I´m currently consolidating several SQL2000 servers, and I stumbled over a server having multiple Management jobs scheduled.
>>
>> When i check the steps, I see this string:
>>
>> DTSRun /~Z0x121AD1C1C5023EE53ABCFE5DF22FDD166C81A8763A147739EEF7EABEBC0F79A516F316482F5D0C592216E08EF1093F41D76F23B6CF8D41E29D07EE4B8428EAF44098B2E239C178F29533D47F2FC1D96658D6E24A719B7997580DFE69C133DAB6829DDF00E2C141583515FFE54C2EC00D188EC6FA8E0BF2F08B071556CBE2B1EDAF6F427019182B227268A310CA567ED95691D7D9BA0DDF1274DE99
>>
>> I did check Local Pacages, and yes, multiple DTS packages is present.
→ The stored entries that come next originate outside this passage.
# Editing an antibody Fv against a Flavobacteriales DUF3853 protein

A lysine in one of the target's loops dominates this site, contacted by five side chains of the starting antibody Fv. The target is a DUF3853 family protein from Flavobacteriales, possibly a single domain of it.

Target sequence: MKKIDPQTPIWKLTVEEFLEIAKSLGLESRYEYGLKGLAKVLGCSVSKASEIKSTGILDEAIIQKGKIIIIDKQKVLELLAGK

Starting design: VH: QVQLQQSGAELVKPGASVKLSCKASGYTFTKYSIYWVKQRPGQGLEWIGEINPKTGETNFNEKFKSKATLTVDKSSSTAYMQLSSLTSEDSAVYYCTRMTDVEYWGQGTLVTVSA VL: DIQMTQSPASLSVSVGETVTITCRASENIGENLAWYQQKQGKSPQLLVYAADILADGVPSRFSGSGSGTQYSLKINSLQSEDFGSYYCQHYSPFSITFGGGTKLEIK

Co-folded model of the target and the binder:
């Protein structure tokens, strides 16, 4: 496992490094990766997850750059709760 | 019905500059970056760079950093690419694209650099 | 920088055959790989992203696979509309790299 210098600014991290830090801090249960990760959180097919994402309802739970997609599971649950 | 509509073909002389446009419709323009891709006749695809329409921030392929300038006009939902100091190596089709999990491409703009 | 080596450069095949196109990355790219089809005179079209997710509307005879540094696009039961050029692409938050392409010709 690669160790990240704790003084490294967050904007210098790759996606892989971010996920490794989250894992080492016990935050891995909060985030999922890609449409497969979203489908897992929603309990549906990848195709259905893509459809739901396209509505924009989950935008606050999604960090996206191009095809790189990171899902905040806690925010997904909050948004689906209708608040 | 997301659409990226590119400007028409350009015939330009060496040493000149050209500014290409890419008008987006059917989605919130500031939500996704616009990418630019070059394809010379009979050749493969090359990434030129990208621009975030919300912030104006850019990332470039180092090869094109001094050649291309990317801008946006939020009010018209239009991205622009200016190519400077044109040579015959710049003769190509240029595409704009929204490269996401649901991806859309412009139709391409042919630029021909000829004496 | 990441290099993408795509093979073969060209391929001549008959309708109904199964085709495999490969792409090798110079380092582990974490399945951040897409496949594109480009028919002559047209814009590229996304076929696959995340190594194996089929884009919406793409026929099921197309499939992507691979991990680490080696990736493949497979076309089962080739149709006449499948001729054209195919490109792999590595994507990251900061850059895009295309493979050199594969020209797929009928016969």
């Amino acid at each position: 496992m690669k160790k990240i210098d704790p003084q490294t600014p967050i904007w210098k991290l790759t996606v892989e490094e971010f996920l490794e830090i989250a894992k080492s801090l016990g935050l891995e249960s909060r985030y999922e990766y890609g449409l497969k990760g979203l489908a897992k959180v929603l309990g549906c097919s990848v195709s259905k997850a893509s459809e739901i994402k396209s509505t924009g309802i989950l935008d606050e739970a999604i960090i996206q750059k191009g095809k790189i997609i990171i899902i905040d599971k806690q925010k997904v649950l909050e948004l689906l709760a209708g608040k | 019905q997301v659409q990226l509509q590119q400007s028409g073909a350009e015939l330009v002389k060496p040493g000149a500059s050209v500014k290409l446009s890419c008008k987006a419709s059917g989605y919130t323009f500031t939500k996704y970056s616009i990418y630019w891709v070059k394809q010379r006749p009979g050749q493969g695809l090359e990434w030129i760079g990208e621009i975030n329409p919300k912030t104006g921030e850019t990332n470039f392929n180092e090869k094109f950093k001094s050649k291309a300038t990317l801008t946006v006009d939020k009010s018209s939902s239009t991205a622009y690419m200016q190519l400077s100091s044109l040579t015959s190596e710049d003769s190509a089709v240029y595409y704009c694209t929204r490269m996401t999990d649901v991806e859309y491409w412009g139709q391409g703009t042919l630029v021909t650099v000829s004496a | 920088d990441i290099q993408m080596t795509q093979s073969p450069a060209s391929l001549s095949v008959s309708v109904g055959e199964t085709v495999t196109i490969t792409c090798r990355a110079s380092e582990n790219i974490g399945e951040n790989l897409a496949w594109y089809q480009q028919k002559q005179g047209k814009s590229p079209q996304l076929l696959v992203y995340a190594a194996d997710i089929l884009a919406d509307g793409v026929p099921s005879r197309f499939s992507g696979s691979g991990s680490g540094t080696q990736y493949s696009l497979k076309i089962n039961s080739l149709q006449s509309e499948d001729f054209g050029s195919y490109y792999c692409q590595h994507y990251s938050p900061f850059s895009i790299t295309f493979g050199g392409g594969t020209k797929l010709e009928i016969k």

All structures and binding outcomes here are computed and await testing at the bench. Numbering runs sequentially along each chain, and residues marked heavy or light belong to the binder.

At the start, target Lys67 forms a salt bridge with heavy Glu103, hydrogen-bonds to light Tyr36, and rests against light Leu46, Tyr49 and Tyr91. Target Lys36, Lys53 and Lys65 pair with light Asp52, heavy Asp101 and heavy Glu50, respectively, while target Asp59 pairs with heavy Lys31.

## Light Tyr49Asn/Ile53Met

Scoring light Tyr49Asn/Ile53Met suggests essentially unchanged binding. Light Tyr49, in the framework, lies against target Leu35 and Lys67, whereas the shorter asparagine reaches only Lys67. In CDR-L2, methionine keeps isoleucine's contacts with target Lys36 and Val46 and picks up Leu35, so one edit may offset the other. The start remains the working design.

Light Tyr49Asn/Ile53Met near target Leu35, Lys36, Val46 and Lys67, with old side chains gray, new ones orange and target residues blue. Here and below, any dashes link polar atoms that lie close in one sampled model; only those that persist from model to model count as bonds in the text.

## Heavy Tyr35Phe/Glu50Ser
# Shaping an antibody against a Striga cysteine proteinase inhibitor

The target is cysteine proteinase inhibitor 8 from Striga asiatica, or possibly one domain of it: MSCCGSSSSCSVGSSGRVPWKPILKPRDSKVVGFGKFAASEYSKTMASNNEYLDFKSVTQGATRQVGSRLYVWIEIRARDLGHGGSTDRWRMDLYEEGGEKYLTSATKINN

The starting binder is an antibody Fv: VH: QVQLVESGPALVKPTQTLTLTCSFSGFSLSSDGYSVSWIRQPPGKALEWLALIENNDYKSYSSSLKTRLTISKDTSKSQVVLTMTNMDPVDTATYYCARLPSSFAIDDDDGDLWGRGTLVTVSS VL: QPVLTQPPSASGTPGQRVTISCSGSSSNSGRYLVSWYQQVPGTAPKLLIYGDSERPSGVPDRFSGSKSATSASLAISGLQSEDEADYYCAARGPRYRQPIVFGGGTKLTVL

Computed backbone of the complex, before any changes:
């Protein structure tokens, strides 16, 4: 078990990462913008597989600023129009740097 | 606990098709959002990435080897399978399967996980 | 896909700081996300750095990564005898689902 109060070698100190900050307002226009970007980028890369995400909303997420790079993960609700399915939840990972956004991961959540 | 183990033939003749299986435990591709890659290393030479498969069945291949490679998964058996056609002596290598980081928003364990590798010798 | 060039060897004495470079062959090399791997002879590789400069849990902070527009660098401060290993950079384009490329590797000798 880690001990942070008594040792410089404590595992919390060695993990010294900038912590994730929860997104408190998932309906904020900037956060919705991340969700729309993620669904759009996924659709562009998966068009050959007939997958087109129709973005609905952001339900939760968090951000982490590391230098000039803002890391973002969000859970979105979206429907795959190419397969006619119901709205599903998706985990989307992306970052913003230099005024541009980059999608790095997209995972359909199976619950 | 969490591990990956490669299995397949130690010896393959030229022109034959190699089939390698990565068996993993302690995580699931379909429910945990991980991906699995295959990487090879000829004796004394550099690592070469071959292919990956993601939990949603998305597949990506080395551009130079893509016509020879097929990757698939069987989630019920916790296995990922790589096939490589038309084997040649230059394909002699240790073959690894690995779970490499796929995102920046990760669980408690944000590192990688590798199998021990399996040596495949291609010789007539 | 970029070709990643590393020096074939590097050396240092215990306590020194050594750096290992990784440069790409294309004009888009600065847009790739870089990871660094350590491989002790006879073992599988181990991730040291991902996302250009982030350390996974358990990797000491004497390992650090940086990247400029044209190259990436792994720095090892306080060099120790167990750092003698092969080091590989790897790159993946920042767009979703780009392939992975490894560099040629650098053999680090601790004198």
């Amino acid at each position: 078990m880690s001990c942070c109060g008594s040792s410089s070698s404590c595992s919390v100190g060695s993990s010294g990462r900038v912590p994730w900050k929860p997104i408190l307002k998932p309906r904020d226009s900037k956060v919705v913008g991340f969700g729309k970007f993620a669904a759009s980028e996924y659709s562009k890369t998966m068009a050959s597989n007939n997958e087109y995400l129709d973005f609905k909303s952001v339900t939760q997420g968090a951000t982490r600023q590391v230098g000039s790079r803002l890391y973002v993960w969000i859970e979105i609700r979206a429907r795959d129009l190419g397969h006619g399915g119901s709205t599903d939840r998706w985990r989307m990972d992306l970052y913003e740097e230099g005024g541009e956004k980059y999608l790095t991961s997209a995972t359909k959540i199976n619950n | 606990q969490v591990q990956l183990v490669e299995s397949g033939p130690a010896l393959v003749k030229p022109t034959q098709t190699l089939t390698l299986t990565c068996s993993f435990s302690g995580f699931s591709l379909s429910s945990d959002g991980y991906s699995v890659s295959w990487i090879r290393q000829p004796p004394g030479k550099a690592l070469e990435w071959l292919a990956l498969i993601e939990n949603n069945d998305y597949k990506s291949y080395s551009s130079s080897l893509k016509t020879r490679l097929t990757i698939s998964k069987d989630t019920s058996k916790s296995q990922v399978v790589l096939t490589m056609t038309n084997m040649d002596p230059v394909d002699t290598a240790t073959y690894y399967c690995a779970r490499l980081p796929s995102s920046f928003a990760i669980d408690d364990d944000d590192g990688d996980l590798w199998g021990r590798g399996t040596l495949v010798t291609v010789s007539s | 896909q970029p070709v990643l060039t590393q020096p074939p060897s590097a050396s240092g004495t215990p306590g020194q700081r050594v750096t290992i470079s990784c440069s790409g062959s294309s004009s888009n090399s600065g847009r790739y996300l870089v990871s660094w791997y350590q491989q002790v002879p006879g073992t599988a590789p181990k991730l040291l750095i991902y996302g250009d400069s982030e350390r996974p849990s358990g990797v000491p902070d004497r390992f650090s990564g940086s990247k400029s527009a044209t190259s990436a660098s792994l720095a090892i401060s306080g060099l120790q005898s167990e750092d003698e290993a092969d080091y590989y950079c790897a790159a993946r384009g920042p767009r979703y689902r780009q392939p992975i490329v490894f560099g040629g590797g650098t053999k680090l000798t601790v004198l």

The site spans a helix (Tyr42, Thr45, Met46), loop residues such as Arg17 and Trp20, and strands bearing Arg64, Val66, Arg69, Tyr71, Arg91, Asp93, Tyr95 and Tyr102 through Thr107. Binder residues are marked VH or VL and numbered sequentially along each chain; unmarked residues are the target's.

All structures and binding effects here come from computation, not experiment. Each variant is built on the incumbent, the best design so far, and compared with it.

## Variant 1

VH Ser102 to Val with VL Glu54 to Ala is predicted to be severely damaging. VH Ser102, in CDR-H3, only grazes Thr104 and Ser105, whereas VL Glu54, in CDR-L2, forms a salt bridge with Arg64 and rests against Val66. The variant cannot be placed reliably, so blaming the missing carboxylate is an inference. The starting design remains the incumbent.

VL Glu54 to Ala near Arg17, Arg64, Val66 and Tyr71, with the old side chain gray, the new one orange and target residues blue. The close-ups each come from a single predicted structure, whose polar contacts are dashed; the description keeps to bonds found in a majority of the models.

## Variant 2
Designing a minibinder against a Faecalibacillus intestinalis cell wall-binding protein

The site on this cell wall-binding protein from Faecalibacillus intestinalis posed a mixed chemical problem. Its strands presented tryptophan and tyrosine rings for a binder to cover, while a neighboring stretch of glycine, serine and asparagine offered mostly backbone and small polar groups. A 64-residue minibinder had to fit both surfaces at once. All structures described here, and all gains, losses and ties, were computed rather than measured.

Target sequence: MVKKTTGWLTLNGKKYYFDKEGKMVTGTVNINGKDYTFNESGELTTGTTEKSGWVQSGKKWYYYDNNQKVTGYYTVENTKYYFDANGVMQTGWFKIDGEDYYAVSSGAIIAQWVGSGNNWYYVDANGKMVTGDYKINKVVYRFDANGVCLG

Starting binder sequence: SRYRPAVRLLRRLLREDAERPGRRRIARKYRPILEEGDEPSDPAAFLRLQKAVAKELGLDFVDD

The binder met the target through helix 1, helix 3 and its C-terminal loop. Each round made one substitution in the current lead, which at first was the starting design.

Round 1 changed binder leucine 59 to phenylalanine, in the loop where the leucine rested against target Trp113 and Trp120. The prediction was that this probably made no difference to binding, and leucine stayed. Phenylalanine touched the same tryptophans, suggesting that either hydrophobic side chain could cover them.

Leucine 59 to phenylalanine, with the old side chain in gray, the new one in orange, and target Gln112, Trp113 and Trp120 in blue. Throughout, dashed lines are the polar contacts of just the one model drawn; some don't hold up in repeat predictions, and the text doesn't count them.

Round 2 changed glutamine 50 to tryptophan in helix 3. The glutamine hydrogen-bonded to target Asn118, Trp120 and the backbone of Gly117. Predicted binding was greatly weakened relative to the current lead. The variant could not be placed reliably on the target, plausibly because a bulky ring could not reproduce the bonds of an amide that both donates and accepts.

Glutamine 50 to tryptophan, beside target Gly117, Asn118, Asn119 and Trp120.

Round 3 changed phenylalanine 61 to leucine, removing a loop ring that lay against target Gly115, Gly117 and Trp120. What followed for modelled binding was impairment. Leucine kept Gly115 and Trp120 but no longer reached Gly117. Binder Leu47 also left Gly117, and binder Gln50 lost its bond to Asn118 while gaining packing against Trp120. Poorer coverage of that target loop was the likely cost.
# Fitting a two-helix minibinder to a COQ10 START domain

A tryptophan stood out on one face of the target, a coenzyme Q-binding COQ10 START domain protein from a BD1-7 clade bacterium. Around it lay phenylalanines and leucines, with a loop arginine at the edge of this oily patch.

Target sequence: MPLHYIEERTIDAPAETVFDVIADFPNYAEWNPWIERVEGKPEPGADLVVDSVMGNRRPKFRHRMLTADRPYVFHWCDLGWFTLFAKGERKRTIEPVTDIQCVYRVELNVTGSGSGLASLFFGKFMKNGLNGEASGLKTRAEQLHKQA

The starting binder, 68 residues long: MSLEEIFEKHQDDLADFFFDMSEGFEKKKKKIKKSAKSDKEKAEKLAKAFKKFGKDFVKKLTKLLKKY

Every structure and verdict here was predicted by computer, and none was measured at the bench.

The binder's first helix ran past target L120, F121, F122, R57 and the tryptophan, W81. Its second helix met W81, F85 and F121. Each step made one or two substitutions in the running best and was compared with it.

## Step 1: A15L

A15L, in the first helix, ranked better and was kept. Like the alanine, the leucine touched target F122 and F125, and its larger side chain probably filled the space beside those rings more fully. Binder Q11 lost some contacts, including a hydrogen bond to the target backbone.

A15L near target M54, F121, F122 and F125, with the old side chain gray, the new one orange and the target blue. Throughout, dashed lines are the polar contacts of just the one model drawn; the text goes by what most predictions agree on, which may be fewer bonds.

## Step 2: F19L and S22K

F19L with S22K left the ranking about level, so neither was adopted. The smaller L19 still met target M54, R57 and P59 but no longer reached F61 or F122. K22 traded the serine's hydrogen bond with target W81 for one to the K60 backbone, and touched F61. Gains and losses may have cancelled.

But how do I the easiest check which DTS package the Management job is running?
>
>-- Torben.
March 27, 2006 at 10:53 am
There's no direct way to decrypt the DTSRUN parameters, but try this:
1.Run the package, either by starting the job or copying the DTSRUN line to a command prompt.
2.Then run this in QA:
select top 10 *
from msdb.dbo.sysdtspackagelog
order by endtime desc
You'll see the most recently run package.
Greg
Greg
March 27, 2006 at 10:25 pm
Hi Greg.
Thanks for the fast reply - I´ll try that, and hope that I´m not executing "Drop Tables" or similiar
Thank God for Backups ..
March 30, 2006 at 2:57 pm
I have some jobs that use dtsrun in multiple steps. I created them by going selecting "Schedule Package", which creates a job with the same name as the Package. I then go copy the DTSRUN command from the job that was created to a step in the job that has the multiple steps and disable the job created by "Schedule Package". There may be old disabled jobs that contain the DTSRUN to compare the step's DTSRUN to.
Also, I assign a step name that ties the DTSRUN back to the original dts package. If the person(s) that created this job did either one of these things (left the job create from the package and just disable it) or named their steps in a meaningful way, you may be able to figure them out.